À l’issue d’une rencontre avec la délégation composée de M. Gahler, de Javier Nart (Renew Europe, espagnol), de Jakop Dalunde (Verts/ALE, suédois) et d'Andrea Cozzolino (S&D, italien), le président tunisien, Kaïs Saïed, a expliqué que le dialogue national avait déjà commencé et s'appuierait sur les résultats de la consultation électronique afin de préparer l'organisation du référendum et la tenue d'élections législatives.
La délégation a rappelé que la légitimité politique du président et des élus du Parlement « émane, à titre égal, du peuple et de la constitution ». M. Gahler a également souligné l’importance de préserver l’indépendance de l’Instance supérieure indépendante pour les élections (ISIE).
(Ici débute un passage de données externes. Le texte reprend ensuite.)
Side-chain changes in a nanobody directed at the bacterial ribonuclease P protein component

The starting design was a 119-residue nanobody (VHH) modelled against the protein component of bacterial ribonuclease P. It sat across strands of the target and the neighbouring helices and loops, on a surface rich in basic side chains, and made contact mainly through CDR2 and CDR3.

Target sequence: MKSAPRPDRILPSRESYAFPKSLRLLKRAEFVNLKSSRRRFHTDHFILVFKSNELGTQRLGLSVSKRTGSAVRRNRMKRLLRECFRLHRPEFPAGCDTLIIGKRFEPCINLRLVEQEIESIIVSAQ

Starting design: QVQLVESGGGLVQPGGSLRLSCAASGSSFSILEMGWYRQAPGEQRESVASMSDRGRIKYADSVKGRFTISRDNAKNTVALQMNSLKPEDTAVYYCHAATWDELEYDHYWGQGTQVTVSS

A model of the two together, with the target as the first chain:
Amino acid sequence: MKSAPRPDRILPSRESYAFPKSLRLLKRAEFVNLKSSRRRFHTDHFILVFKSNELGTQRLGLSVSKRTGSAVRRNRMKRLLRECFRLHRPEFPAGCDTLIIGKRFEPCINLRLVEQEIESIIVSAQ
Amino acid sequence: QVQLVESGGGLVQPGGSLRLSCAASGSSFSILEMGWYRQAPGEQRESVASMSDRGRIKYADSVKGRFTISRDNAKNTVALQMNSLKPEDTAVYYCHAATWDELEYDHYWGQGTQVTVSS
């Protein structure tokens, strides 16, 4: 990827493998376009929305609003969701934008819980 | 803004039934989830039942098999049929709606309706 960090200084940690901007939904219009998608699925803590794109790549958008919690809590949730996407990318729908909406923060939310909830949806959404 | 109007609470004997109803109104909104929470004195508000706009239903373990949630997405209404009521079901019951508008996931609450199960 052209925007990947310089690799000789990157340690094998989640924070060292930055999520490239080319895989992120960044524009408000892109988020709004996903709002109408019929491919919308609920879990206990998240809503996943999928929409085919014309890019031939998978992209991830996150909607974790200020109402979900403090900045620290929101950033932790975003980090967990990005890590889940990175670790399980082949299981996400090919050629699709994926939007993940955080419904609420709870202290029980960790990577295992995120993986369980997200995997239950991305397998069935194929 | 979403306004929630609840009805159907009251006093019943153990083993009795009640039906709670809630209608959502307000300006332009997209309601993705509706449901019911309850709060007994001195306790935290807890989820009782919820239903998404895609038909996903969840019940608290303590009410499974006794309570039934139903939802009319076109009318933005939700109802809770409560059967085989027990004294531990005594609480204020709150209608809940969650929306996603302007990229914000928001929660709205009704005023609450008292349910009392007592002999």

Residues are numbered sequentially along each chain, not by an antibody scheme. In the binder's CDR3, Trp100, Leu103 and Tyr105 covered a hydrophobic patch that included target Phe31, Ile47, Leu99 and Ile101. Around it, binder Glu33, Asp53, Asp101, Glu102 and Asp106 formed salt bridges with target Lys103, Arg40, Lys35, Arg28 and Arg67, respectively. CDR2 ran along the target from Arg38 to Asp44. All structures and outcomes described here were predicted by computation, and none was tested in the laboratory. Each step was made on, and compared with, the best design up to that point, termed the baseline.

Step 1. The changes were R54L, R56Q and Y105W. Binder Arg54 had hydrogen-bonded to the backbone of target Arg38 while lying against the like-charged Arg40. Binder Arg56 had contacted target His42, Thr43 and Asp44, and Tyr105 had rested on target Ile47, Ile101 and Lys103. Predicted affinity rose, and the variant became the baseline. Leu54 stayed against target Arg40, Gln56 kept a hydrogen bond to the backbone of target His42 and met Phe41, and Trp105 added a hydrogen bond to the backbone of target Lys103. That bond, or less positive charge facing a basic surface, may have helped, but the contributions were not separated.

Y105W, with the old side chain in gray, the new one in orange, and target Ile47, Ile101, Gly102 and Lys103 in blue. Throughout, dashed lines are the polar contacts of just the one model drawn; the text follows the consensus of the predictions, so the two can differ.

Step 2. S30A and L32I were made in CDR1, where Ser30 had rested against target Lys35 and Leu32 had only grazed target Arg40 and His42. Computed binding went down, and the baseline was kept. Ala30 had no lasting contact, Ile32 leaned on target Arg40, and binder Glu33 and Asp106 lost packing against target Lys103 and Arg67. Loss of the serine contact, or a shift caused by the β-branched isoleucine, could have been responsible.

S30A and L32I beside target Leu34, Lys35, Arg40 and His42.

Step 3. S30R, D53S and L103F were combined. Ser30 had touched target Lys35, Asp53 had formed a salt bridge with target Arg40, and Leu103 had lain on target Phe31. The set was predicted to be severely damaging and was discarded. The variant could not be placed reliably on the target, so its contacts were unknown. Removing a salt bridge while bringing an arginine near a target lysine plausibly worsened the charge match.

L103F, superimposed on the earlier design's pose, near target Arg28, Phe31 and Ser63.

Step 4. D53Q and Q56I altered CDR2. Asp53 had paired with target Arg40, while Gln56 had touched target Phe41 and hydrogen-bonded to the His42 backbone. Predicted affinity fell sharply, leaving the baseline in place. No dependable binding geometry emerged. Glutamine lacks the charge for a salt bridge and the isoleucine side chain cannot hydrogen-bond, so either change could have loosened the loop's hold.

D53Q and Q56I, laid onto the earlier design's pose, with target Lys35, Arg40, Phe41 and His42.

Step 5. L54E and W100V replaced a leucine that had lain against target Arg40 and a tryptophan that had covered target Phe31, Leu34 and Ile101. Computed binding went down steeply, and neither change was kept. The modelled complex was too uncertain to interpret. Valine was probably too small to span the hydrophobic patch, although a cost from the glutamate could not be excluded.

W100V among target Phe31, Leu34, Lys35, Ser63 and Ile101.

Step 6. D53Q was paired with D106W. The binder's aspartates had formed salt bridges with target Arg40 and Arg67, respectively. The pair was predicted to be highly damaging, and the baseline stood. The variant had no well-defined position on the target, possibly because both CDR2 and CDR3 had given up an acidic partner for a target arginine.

De plus, selon l'eurodéputé, « il y a un besoin urgent de réformes » en Tunisie. Il a encouragé un large éventail de propositions émanant de toutes les sphères de la société tunisienne dans ce processus. M. Gahler a promis que l’UE sera prête à offrir une assistance technique pour des efforts inclusifs et transparents en faveur de réformes politiques et économiques, y compris une assistance pour aider à évaluer les options de la réforme électorale. (Camille-Cerise Gessant)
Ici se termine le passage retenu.